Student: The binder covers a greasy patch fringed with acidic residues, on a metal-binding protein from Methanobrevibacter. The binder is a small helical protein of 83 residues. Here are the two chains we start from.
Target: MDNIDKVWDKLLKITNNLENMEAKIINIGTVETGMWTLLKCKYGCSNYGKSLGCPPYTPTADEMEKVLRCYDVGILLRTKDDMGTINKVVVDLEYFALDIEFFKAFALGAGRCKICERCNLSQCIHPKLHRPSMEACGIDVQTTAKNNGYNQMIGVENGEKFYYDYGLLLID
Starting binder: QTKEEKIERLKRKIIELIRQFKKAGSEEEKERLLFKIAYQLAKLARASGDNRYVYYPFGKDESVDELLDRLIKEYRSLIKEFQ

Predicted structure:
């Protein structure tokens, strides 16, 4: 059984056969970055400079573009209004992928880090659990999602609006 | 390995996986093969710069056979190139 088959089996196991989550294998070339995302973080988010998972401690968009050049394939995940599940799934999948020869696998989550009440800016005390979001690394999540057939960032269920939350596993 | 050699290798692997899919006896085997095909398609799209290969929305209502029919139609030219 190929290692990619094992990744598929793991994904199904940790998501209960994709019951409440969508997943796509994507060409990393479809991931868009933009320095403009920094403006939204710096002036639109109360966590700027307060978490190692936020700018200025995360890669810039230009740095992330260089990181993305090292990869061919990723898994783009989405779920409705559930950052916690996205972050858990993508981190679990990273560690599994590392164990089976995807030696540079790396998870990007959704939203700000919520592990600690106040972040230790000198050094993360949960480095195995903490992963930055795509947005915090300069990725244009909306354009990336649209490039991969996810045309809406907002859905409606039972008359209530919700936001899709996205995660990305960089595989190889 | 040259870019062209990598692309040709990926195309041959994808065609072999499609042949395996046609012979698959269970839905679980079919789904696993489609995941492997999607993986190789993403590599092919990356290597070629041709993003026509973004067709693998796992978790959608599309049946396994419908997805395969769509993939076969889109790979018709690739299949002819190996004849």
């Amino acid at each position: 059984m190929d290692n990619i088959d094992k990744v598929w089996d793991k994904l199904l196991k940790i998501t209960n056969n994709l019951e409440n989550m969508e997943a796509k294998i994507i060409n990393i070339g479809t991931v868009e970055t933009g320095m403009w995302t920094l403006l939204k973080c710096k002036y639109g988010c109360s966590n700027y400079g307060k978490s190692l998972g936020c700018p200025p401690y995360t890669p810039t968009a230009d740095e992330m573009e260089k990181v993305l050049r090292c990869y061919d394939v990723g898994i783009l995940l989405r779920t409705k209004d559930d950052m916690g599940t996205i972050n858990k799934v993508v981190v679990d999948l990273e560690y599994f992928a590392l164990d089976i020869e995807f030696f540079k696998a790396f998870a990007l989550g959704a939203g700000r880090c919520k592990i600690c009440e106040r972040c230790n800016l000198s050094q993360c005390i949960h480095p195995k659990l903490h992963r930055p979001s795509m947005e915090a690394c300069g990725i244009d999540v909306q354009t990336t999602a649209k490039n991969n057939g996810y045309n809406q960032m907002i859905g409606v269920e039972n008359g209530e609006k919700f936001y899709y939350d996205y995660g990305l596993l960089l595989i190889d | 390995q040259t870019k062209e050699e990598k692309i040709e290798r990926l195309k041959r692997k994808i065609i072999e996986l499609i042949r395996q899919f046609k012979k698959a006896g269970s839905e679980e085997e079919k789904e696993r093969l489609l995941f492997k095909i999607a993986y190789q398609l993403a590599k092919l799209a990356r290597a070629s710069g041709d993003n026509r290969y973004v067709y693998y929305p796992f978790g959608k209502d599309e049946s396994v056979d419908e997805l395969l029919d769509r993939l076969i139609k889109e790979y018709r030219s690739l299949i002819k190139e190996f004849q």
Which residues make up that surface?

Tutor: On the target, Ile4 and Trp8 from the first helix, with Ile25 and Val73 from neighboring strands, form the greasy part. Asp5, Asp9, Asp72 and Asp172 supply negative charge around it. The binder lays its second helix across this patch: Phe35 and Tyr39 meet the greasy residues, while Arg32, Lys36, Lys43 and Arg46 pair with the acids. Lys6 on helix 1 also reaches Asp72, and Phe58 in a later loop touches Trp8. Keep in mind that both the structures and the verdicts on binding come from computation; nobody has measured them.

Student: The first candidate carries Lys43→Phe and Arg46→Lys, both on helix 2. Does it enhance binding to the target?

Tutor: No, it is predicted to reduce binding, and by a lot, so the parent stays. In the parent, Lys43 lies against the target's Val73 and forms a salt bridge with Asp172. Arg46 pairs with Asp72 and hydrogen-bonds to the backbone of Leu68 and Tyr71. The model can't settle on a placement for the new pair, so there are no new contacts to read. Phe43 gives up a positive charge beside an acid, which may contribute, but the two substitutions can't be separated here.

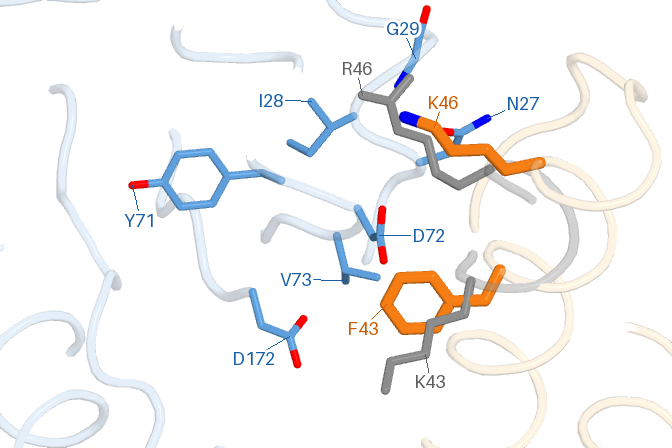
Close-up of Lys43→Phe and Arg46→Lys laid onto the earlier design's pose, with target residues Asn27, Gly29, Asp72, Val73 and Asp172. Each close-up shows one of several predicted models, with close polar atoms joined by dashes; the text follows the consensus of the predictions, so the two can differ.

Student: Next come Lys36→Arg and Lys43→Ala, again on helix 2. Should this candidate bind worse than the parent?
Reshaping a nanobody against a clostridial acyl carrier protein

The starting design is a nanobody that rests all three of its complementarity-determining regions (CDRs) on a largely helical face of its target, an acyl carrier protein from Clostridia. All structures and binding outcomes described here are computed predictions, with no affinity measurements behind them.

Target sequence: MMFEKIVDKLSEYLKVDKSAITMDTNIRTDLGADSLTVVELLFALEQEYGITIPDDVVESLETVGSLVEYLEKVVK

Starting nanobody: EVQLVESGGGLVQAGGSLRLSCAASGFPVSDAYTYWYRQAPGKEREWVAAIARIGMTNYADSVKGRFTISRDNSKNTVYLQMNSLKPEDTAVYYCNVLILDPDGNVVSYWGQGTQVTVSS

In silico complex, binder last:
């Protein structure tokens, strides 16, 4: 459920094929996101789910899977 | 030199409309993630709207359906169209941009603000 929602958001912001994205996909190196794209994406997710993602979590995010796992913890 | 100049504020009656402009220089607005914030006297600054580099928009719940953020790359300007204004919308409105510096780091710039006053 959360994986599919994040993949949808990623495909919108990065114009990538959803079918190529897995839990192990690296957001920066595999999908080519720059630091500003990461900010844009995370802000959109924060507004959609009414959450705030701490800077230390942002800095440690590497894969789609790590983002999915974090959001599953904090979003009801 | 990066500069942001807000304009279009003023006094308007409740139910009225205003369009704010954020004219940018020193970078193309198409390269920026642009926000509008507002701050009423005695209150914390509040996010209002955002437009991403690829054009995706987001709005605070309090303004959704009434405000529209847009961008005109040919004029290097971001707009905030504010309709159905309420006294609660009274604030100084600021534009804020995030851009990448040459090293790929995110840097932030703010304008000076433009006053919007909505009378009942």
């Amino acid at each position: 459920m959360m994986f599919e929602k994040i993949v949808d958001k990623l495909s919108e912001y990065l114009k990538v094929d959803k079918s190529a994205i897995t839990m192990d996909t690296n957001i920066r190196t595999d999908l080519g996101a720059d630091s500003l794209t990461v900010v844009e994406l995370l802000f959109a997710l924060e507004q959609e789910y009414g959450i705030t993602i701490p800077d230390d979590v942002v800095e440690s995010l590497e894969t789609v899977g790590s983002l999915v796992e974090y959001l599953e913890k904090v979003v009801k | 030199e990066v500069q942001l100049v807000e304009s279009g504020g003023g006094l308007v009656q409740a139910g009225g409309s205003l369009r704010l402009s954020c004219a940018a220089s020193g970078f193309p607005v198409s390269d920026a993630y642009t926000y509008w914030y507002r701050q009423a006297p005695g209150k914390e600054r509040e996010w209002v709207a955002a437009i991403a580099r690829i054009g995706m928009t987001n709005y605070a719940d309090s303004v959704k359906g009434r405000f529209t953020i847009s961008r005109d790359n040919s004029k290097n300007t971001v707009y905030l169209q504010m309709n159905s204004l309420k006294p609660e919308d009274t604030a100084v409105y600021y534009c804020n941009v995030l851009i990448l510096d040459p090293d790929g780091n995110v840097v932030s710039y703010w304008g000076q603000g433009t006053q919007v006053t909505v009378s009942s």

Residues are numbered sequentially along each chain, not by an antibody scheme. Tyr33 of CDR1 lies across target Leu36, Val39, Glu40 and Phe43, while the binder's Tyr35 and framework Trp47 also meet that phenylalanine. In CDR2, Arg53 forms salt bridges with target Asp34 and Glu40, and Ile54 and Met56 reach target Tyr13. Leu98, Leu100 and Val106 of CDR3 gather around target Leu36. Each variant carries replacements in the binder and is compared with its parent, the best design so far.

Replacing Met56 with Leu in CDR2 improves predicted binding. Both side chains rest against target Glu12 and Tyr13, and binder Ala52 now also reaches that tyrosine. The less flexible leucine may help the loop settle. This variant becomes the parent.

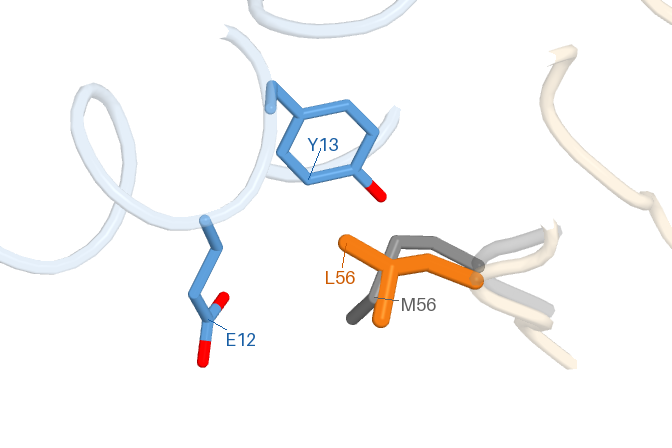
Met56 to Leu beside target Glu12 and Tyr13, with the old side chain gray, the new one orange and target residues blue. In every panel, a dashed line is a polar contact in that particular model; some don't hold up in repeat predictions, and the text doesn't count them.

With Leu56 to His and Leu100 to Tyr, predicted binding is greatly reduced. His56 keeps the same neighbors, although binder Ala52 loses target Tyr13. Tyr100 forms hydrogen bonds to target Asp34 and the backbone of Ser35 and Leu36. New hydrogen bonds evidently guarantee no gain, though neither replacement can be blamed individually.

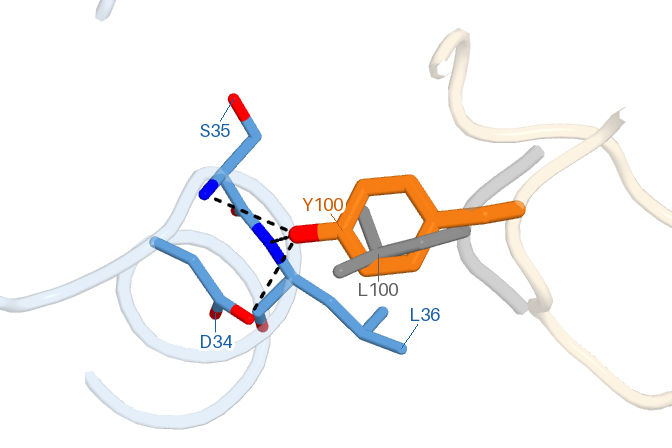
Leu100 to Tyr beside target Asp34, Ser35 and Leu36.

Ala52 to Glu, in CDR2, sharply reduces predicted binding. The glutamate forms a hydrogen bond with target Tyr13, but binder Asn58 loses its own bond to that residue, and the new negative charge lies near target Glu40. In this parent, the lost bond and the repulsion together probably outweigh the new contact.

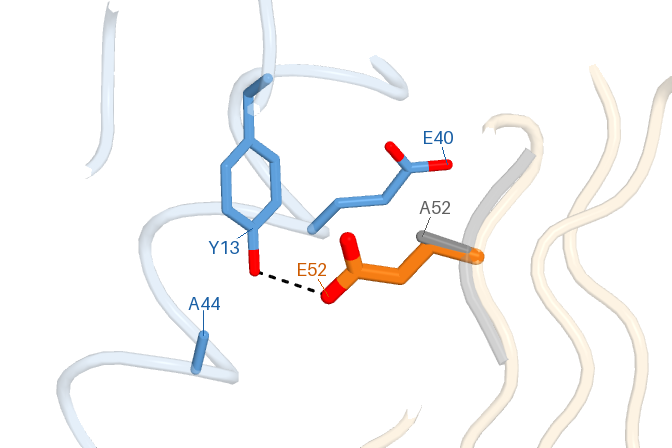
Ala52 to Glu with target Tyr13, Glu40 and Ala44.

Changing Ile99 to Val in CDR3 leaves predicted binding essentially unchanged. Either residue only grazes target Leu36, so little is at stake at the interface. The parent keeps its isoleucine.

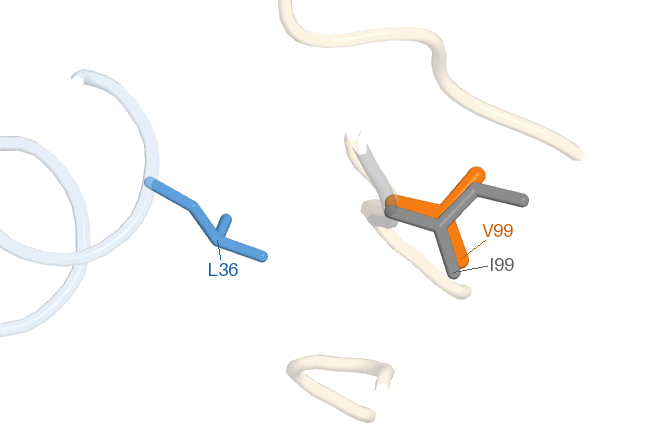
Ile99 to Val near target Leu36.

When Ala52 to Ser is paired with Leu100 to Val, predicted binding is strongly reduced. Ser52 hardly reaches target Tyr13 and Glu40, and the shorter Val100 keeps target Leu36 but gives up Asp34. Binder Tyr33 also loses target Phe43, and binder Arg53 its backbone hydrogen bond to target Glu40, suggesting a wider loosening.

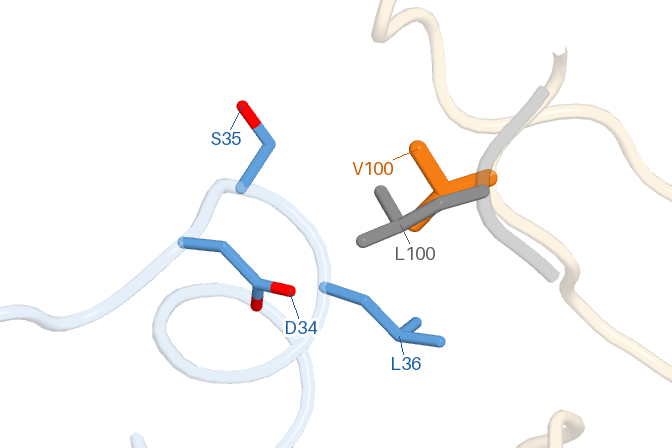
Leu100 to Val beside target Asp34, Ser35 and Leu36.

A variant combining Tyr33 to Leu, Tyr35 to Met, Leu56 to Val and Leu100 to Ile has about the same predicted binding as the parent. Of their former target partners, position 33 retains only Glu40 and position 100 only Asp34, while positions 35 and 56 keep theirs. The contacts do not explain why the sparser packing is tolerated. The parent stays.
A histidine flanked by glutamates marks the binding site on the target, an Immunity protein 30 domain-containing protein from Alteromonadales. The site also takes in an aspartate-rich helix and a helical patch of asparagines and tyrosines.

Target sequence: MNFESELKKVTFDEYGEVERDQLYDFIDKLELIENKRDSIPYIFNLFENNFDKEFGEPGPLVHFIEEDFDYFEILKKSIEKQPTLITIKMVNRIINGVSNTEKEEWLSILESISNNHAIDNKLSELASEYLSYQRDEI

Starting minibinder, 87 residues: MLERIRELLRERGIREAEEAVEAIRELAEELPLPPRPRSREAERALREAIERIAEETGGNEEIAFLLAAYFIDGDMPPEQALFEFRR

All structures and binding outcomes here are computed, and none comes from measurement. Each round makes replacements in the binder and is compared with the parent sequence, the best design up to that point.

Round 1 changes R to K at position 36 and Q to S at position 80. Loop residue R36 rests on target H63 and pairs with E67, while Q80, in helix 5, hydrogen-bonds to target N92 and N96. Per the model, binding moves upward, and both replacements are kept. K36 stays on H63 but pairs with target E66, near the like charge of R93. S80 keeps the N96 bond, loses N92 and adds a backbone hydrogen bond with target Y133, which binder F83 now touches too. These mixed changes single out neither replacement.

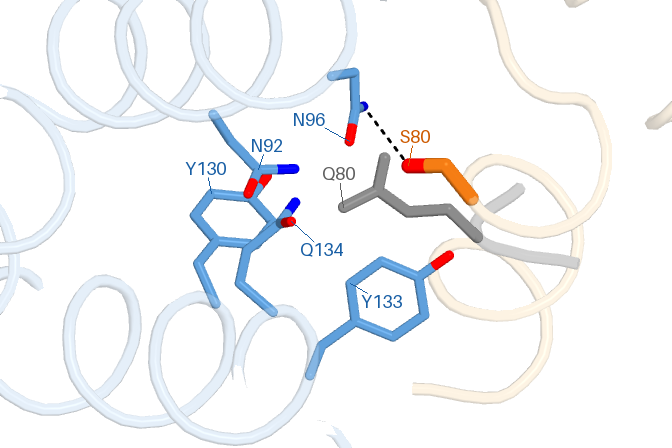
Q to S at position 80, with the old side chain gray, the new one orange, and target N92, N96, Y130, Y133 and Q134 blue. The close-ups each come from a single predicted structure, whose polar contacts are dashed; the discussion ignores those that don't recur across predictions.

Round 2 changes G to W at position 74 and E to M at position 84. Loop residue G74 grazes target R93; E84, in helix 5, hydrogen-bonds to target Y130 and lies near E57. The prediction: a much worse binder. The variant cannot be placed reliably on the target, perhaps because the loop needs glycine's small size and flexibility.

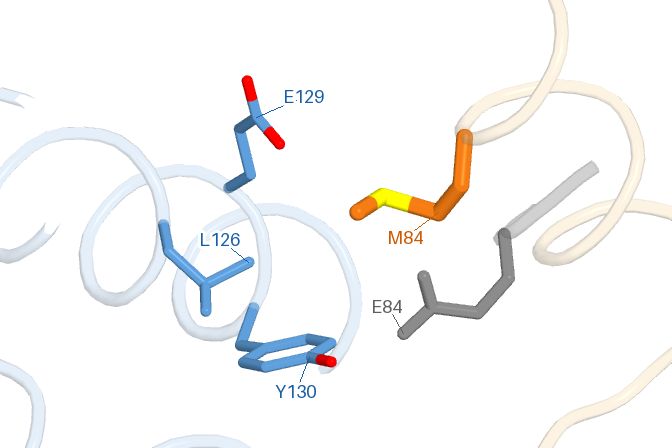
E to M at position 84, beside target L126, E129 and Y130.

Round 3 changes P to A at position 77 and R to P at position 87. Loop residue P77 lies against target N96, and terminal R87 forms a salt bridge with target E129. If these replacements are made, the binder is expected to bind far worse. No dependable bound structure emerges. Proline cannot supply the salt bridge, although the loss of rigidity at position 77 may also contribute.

-------------------------

Exercise details
Among the records above, locate the line containing "Tutor: On the" and the line containing "Reshaping a nanobody", then transcribe exactly the lines starting at the first and ending at the second, with no pictures.

Answer for this exercise
Tutor: On the target, Ile4 and Trp8 from the first helix, with Ile25 and Val73 from neighboring strands, form the greasy part. Asp5, Asp9, Asp72 and Asp172 supply negative charge around it. The binder lays its second helix across this patch: Phe35 and Tyr39 meet the greasy residues, while Arg32, Lys36, Lys43 and Arg46 pair with the acids. Lys6 on helix 1 also reaches Asp72, and Phe58 in a later loop touches Trp8. Keep in mind that both the structures and the verdicts on binding come from computation; nobody has measured them.

Student: The first candidate carries Lys43→Phe and Arg46→Lys, both on helix 2. Does it enhance binding to the target?

Tutor: No, it is predicted to reduce binding, and by a lot, so the parent stays. In the parent, Lys43 lies against the target's Val73 and forms a salt bridge with Asp172. Arg46 pairs with Asp72 and hydrogen-bonds to the backbone of Leu68 and Tyr71. The model can't settle on a placement for the new pair, so there are no new contacts to read. Phe43 gives up a positive charge beside an acid, which may contribute, but the two substitutions can't be separated here.

Close-up of Lys43→Phe and Arg46→Lys laid onto the earlier design's pose, with target residues Asn27, Gly29, Asp72, Val73 and Asp172. Each close-up shows one of several predicted models, with close polar atoms joined by dashes; the text follows the consensus of the predictions, so the two can differ.

Student: Next come Lys36→Arg and Lys43→Ala, again on helix 2. Should this candidate bind worse than the parent?
Reshaping a nanobody against a clostridial acyl carrier protein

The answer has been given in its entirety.